Stored entries:
Content starts
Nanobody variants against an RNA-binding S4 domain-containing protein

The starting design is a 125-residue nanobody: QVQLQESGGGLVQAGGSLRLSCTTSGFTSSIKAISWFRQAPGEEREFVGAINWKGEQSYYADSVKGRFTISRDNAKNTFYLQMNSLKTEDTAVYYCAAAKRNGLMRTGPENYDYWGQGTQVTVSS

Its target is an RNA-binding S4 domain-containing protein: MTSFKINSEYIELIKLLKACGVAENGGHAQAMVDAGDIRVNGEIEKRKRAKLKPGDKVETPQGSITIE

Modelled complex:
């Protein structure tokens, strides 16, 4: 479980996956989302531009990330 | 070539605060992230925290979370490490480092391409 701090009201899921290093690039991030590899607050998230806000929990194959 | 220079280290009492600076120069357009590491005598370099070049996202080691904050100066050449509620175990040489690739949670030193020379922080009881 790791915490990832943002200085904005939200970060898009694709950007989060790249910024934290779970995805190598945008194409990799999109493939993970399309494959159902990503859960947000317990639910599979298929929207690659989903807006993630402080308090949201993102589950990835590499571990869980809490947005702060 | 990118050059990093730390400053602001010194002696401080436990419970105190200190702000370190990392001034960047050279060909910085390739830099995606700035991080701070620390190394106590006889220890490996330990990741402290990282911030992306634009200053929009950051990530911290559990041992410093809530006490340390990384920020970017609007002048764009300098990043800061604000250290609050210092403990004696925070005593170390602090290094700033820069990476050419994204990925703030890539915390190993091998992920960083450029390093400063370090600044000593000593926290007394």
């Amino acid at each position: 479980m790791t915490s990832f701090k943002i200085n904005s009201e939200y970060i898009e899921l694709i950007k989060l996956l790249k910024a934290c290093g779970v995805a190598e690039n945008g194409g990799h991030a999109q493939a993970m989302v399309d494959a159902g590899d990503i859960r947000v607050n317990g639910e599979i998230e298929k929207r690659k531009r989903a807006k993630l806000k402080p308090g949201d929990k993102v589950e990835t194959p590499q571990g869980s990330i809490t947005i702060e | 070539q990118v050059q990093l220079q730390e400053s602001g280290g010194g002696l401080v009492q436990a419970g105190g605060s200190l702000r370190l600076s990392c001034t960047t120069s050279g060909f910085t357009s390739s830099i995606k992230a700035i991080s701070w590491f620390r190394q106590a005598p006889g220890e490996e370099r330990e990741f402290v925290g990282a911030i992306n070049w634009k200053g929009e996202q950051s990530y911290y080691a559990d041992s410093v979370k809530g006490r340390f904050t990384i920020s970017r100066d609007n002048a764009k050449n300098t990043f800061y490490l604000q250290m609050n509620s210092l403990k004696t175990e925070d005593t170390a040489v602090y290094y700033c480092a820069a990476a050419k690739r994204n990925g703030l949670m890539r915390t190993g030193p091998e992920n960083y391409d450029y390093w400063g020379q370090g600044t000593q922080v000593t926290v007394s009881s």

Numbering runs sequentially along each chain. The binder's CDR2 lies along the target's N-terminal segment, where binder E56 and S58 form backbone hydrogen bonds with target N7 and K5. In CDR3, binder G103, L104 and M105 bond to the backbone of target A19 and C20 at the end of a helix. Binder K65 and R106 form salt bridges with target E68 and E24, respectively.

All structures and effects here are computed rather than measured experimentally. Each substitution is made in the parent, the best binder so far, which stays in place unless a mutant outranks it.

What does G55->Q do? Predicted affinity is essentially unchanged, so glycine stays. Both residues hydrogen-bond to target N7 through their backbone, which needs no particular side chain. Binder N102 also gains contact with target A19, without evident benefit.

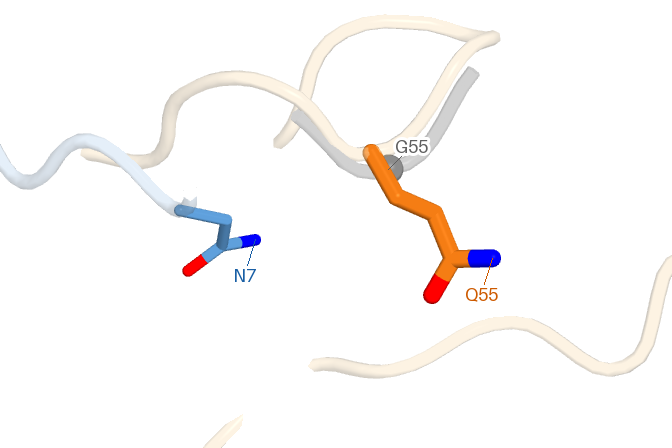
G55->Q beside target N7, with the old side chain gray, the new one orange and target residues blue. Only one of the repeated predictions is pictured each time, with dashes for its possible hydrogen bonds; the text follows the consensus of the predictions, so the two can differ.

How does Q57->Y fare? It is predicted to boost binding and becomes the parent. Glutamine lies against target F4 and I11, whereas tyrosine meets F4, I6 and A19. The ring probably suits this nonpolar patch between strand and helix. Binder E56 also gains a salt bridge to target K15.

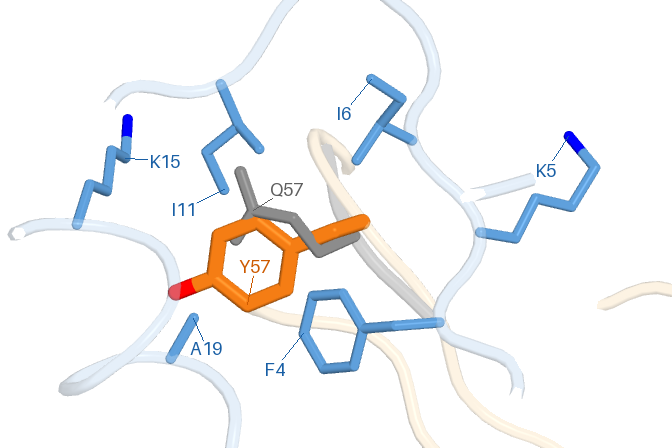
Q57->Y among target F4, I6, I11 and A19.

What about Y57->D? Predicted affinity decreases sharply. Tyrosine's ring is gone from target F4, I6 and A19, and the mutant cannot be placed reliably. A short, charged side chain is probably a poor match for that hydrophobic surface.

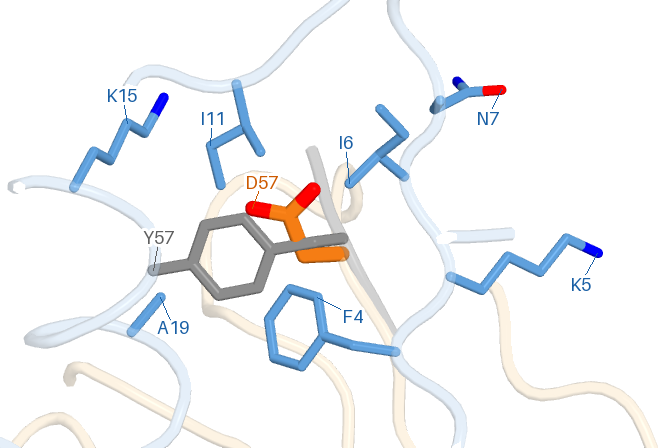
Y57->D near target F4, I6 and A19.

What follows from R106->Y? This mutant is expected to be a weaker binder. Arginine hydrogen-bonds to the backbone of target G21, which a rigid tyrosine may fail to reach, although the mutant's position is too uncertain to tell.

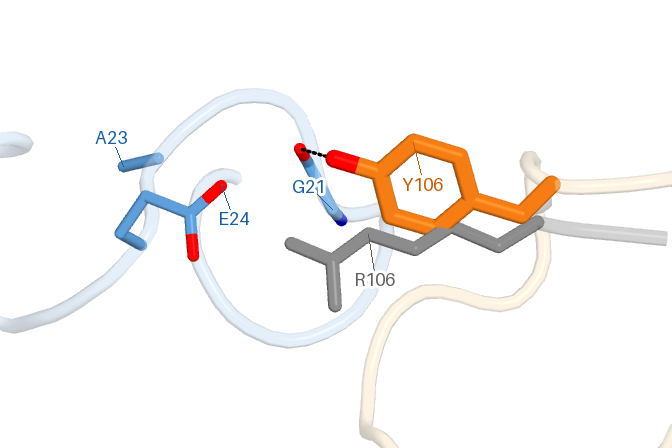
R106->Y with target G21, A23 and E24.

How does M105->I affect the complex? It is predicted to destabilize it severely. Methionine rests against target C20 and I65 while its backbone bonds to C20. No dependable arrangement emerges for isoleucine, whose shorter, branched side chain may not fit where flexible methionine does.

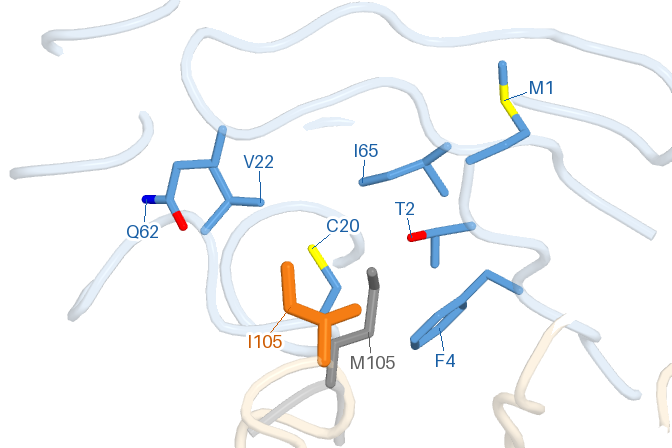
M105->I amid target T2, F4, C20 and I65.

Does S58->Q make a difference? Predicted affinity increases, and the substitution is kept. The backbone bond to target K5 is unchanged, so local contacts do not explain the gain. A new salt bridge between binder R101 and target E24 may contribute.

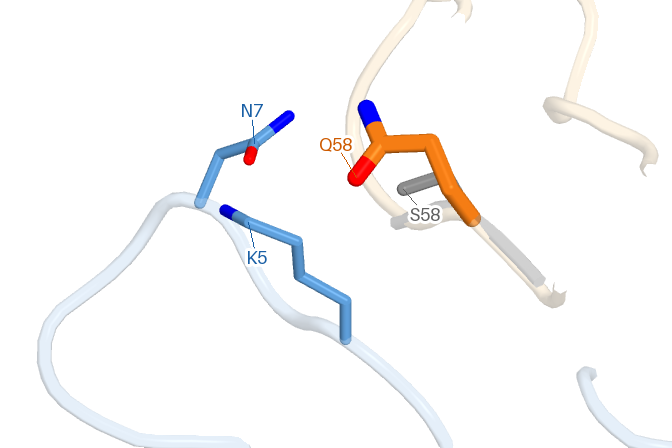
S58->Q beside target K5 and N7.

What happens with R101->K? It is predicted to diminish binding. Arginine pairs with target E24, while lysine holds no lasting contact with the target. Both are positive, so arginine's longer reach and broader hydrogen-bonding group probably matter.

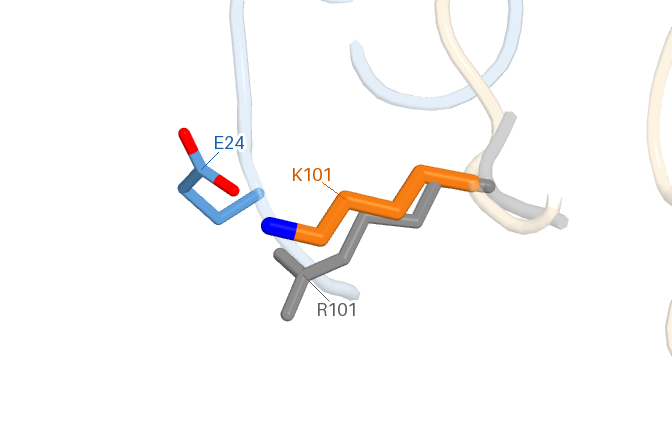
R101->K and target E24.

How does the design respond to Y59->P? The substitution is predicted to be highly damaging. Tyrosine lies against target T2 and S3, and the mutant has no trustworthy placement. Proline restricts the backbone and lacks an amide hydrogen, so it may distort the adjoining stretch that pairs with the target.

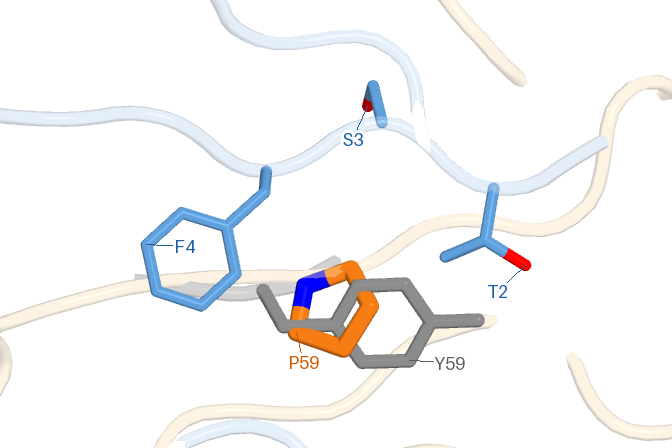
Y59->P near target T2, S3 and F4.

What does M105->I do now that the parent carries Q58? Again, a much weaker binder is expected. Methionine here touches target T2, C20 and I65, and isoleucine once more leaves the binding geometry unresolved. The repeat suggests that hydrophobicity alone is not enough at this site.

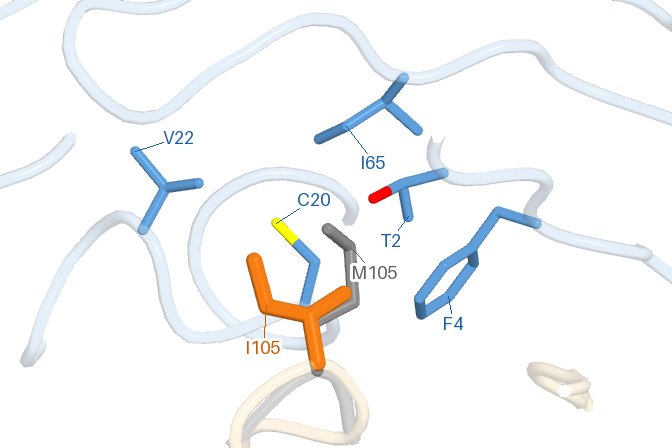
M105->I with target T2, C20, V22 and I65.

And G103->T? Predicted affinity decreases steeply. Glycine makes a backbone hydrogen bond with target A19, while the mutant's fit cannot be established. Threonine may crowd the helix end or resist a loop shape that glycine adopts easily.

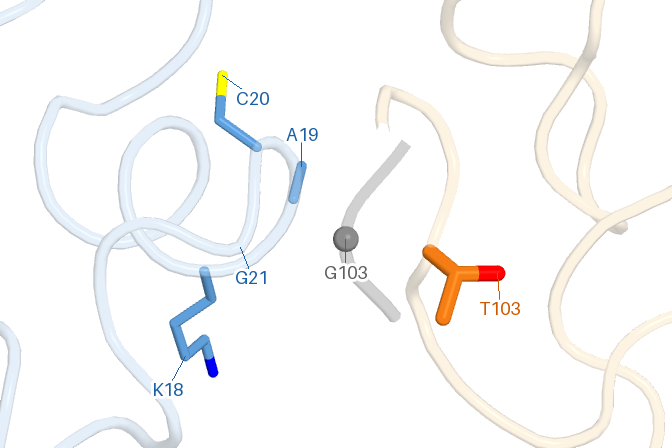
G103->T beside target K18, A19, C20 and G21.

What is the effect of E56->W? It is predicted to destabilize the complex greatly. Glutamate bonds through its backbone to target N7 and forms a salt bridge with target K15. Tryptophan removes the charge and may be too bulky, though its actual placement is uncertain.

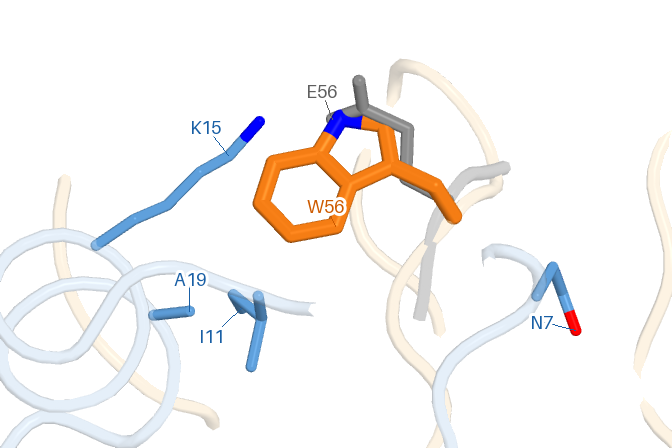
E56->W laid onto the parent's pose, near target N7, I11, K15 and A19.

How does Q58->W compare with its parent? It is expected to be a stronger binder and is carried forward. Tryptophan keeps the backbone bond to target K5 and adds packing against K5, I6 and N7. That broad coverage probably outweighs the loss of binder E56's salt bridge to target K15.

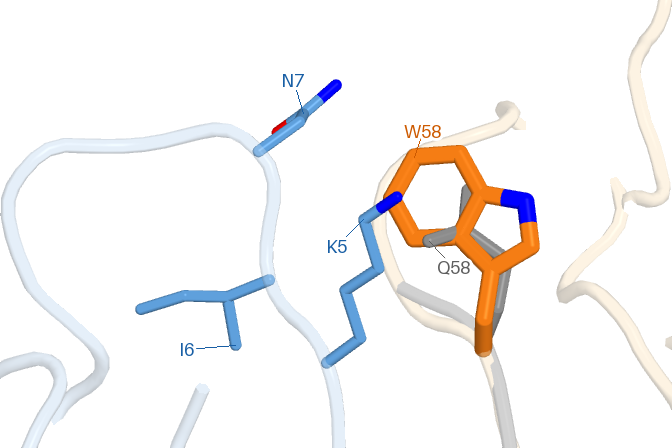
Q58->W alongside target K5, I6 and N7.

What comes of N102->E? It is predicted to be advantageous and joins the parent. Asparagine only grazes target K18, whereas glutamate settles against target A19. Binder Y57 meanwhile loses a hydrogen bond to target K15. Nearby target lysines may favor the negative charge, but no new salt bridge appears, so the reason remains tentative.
Content ends
- _What the task requires_
The result should be an exact copy of only the lines above from the one that holds "S58->Q beside target K5 and N7." through the one that holds "And G103->T? Predicted", both ends included, without pictures.

- _Solution_
S58->Q beside target K5 and N7.

What happens with R101->K? It is predicted to diminish binding. Arginine pairs with target E24, while lysine holds no lasting contact with the target. Both are positive, so arginine's longer reach and broader hydrogen-bonding group probably matter.

R101->K and target E24.

How does the design respond to Y59->P? The substitution is predicted to be highly damaging. Tyrosine lies against target T2 and S3, and the mutant has no trustworthy placement. Proline restricts the backbone and lacks an amide hydrogen, so it may distort the adjoining stretch that pairs with the target.

Y59->P near target T2, S3 and F4.

What does M105->I do now that the parent carries Q58? Again, a much weaker binder is expected. Methionine here touches target T2, C20 and I65, and isoleucine once more leaves the binding geometry unresolved. The repeat suggests that hydrophobicity alone is not enough at this site.

M105->I with target T2, C20, V22 and I65.

And G103->T? Predicted affinity decreases steeply. Glycine makes a backbone hydrogen bond with target A19, while the mutant's fit cannot be established. Threonine may crowd the helix end or resist a loop shape that glycine adopts easily.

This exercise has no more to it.